To create this feel, they use lasers and magnetic fields to mold the blob into the evolving shape that theory predicts it would take as an observer whips by. During this process, they use a special camera to watch the atom blob eject particles resembling the predicted behavior of Unruh radiation.

Other quantum simulators target more practical applications. For example, researchers who want to invent new materials and pharmaceutical drugs often turn to computer simulations of potential molecules as a first step. But these simulations take a lot of computing power and are not very accurate. Researchers like Cirac have proposed quantum simulator experiments to observe more closely how various geometries might lead to particular chemical properties.


These quantum simulators rely on the same techniques and hardware as quantum computers, but are tailor-made for narrow applications. They all owe a theoretical debt to the physicist Richard Feynman, who in the 1980s described a machine composed of quantum mechanical parts that could more precisely simulate reality than awkward ones and zeroes. “Nature isn’t classical, dammit, and if you want to make a simulation of nature, you’d better make it quantum mechanical,” he told a conference in 1981. Researchers at Google, IBM, and elsewhere are also trying to simulate complex molecules and other quantum objects with their so-called “universal” quantum computers, but they intend their machines be more general-purpose, capable of delivering better data encryption and speeding up artificial intelligence algorithms. Machines with this broader capability have proven to be much more challenging to build compared to the more limited-use quantum simulators.

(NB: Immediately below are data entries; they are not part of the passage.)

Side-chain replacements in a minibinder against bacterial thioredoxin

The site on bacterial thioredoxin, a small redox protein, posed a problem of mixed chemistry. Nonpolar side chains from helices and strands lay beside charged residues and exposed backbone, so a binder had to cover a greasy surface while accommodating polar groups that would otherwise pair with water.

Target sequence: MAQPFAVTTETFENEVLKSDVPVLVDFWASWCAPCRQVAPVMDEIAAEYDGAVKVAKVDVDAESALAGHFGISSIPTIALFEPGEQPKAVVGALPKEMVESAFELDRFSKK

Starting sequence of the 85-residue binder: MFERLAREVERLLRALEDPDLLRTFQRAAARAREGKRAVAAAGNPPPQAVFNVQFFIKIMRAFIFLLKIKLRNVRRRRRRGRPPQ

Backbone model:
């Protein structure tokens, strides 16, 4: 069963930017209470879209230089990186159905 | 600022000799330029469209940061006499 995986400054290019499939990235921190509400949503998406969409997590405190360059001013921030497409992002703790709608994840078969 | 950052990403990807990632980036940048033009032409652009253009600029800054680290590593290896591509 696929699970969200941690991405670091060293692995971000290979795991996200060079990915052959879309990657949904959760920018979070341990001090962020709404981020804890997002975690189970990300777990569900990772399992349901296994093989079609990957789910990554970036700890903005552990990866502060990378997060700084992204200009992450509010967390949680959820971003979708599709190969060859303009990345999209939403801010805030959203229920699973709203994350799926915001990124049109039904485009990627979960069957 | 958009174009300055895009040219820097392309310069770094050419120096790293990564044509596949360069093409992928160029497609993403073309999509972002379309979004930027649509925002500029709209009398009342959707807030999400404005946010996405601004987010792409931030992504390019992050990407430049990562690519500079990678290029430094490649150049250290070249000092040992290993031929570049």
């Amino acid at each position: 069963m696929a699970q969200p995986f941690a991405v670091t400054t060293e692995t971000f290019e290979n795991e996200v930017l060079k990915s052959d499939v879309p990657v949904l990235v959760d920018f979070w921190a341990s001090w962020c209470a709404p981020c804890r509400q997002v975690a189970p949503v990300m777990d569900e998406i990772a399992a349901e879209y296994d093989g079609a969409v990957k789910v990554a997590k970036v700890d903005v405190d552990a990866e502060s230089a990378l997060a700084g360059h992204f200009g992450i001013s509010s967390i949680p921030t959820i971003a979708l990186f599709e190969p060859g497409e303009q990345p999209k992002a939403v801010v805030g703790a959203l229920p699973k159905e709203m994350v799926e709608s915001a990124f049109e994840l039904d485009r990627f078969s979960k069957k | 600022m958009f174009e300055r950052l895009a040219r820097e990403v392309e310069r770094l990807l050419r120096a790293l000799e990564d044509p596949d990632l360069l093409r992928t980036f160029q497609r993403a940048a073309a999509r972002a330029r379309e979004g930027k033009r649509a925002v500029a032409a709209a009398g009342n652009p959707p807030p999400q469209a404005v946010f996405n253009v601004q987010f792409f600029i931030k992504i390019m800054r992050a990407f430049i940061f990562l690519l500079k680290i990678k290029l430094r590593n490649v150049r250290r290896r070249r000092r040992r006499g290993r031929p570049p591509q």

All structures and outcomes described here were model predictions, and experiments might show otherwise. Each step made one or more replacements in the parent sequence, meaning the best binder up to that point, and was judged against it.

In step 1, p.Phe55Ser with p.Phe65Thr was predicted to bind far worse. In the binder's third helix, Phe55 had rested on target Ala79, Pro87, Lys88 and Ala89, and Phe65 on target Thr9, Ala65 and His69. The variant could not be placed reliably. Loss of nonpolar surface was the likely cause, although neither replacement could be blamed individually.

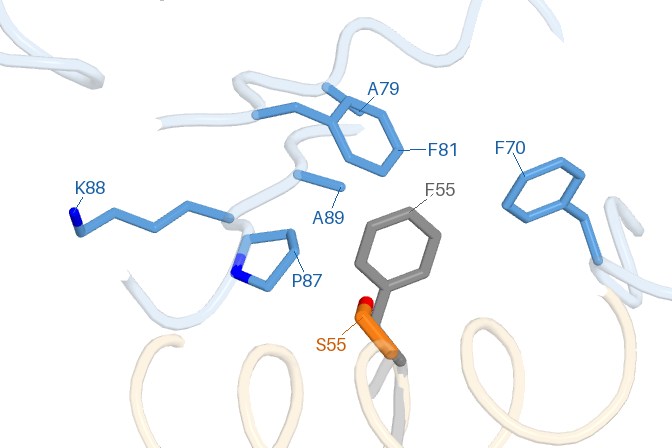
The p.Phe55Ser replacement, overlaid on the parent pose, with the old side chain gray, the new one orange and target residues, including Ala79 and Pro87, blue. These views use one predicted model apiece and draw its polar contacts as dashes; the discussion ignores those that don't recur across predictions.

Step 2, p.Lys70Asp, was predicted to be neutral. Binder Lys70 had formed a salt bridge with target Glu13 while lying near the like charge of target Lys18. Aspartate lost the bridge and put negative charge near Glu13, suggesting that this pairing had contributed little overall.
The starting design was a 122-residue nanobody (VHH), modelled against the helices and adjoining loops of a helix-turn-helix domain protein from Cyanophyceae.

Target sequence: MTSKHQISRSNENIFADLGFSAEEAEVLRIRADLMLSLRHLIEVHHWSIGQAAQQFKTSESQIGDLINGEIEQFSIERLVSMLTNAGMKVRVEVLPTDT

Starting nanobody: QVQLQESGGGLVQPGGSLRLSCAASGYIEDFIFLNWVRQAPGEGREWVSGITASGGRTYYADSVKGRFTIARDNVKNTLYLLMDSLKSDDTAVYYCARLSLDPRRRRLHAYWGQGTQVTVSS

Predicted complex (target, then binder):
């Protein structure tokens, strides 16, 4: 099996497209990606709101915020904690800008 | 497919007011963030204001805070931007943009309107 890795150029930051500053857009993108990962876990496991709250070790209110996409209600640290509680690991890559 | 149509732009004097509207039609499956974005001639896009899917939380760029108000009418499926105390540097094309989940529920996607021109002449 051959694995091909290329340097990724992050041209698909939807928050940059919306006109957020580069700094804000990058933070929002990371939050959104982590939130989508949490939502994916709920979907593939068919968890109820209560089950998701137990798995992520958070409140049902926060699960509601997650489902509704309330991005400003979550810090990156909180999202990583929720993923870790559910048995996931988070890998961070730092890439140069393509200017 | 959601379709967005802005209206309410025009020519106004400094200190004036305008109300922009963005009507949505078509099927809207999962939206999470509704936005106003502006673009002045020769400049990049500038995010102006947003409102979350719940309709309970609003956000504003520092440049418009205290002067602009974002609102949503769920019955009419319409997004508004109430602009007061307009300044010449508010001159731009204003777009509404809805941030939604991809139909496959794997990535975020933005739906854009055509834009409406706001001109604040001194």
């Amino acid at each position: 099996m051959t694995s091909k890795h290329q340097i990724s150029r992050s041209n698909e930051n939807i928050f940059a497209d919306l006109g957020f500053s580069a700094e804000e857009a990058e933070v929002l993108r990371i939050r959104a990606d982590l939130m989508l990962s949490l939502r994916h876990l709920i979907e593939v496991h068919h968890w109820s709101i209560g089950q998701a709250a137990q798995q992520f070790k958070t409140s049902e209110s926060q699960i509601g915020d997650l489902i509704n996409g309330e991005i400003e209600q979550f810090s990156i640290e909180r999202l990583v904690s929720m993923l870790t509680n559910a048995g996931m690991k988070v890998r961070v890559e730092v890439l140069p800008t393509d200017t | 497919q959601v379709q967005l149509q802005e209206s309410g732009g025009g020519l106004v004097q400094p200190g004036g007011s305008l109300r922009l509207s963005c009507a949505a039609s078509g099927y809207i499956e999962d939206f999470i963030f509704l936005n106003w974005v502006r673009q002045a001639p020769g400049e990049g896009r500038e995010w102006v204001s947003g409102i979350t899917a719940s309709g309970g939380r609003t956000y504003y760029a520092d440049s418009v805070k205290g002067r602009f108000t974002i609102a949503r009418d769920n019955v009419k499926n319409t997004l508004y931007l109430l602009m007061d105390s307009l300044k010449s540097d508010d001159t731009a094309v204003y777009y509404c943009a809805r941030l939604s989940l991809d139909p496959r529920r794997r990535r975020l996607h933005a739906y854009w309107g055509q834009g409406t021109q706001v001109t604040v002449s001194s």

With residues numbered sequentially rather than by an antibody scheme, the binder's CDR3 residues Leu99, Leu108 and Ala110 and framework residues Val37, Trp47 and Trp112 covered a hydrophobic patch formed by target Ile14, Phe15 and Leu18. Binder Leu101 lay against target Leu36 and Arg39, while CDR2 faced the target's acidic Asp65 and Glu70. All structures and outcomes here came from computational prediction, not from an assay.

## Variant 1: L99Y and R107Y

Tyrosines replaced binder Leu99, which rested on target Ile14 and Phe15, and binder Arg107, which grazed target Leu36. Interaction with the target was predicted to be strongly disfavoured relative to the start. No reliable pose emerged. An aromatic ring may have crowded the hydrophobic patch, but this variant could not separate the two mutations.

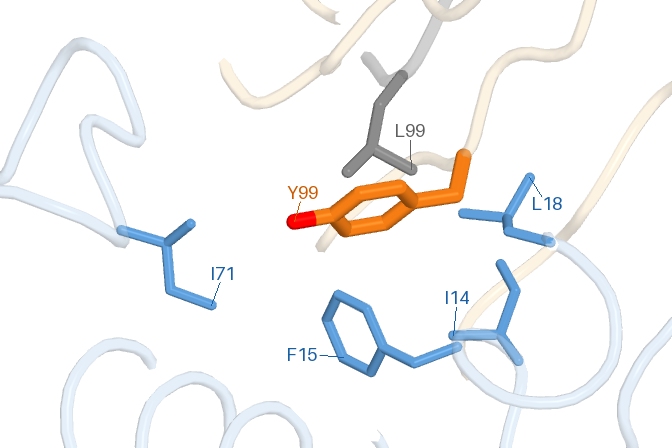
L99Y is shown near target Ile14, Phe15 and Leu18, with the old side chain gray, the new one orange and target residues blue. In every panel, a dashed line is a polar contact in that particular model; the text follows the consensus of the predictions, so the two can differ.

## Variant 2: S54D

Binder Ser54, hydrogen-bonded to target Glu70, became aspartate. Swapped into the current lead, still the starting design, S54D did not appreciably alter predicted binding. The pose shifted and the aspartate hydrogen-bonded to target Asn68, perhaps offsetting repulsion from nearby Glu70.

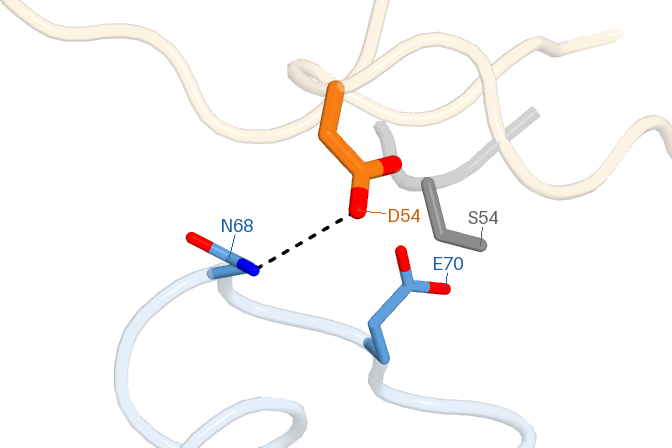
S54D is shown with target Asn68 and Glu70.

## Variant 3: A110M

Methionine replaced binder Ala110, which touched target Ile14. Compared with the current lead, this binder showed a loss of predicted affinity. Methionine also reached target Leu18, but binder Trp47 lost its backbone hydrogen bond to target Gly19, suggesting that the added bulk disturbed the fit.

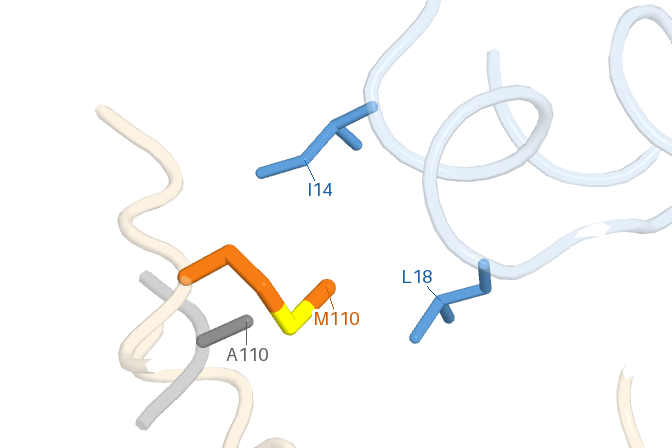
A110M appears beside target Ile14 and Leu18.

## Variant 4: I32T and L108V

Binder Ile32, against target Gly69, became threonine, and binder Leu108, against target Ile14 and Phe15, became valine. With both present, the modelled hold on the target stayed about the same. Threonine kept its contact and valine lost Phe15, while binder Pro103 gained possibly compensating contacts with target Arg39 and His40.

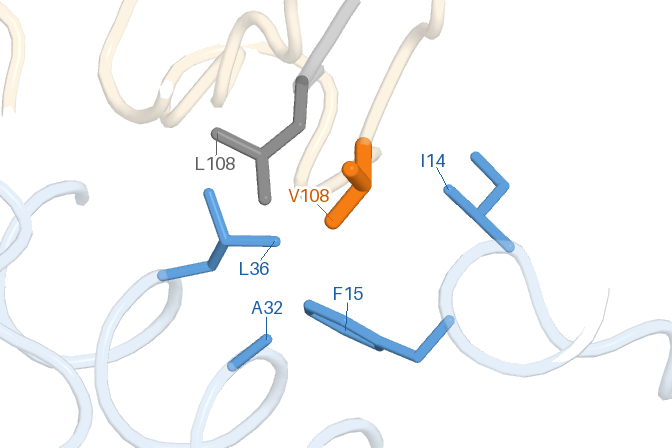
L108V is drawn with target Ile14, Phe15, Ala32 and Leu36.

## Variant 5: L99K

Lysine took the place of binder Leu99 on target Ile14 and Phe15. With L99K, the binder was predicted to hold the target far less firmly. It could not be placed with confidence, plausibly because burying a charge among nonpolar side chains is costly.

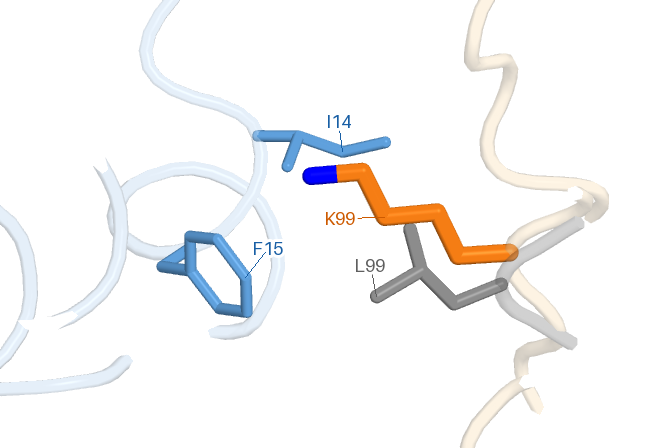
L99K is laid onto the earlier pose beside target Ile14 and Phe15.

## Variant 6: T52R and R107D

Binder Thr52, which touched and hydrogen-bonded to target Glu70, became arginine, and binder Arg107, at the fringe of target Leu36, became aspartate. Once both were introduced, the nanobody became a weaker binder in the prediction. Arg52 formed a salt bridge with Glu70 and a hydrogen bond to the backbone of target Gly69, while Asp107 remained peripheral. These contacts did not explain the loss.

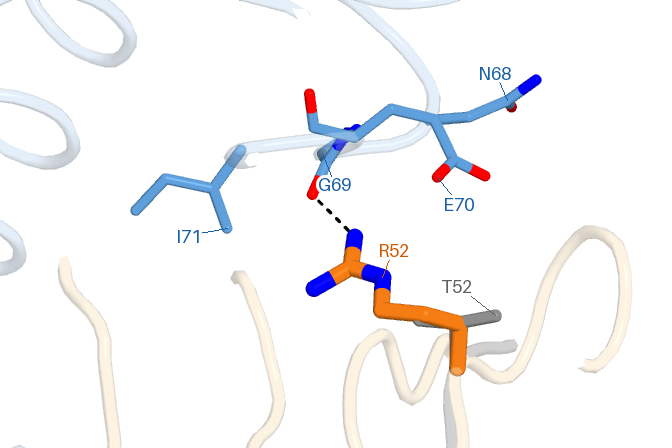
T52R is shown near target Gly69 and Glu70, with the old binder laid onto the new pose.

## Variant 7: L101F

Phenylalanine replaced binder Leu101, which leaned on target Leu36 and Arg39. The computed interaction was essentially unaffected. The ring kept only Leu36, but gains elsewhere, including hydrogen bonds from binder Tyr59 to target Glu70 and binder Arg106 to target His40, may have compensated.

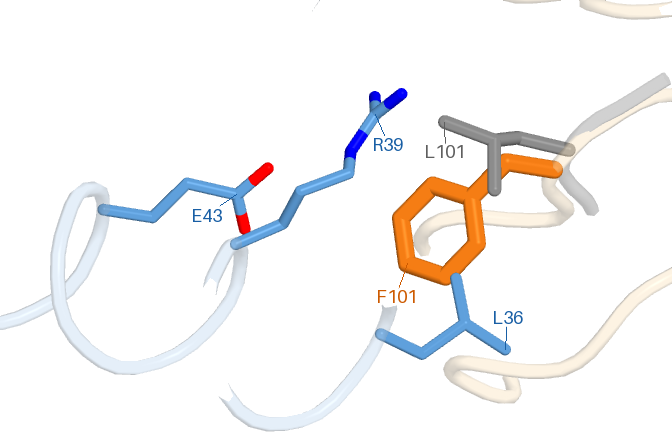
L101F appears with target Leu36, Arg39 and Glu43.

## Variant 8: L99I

It’s important to remember that quantum simulators are replicas of phenomena, not the phenomena themselves. Steinhauer’s atom blob relates to an astronomical black hole “as a water wave to a light wave,” says physicist Robert Wald of the University of Chicago. Both water waves and light waves consist of rippling crests and troughs, and they obey many of the same mathematical equations. Like the two types of waves, the black hole and its simulation are different objects made of different materials—which means it’s not always clear what a simulation says about the phenomenon it’s mimicking.


But these strange models are interesting in their own right, says Wald. It is a bizarre feat to replicate the properties of a black hole with ingredients as seemingly irrelevant as rubidium atoms and lasers. Regardless of what these simulations say about their natural counterparts, physicists have found a way to fit quantum components together in structures unlike any that came before.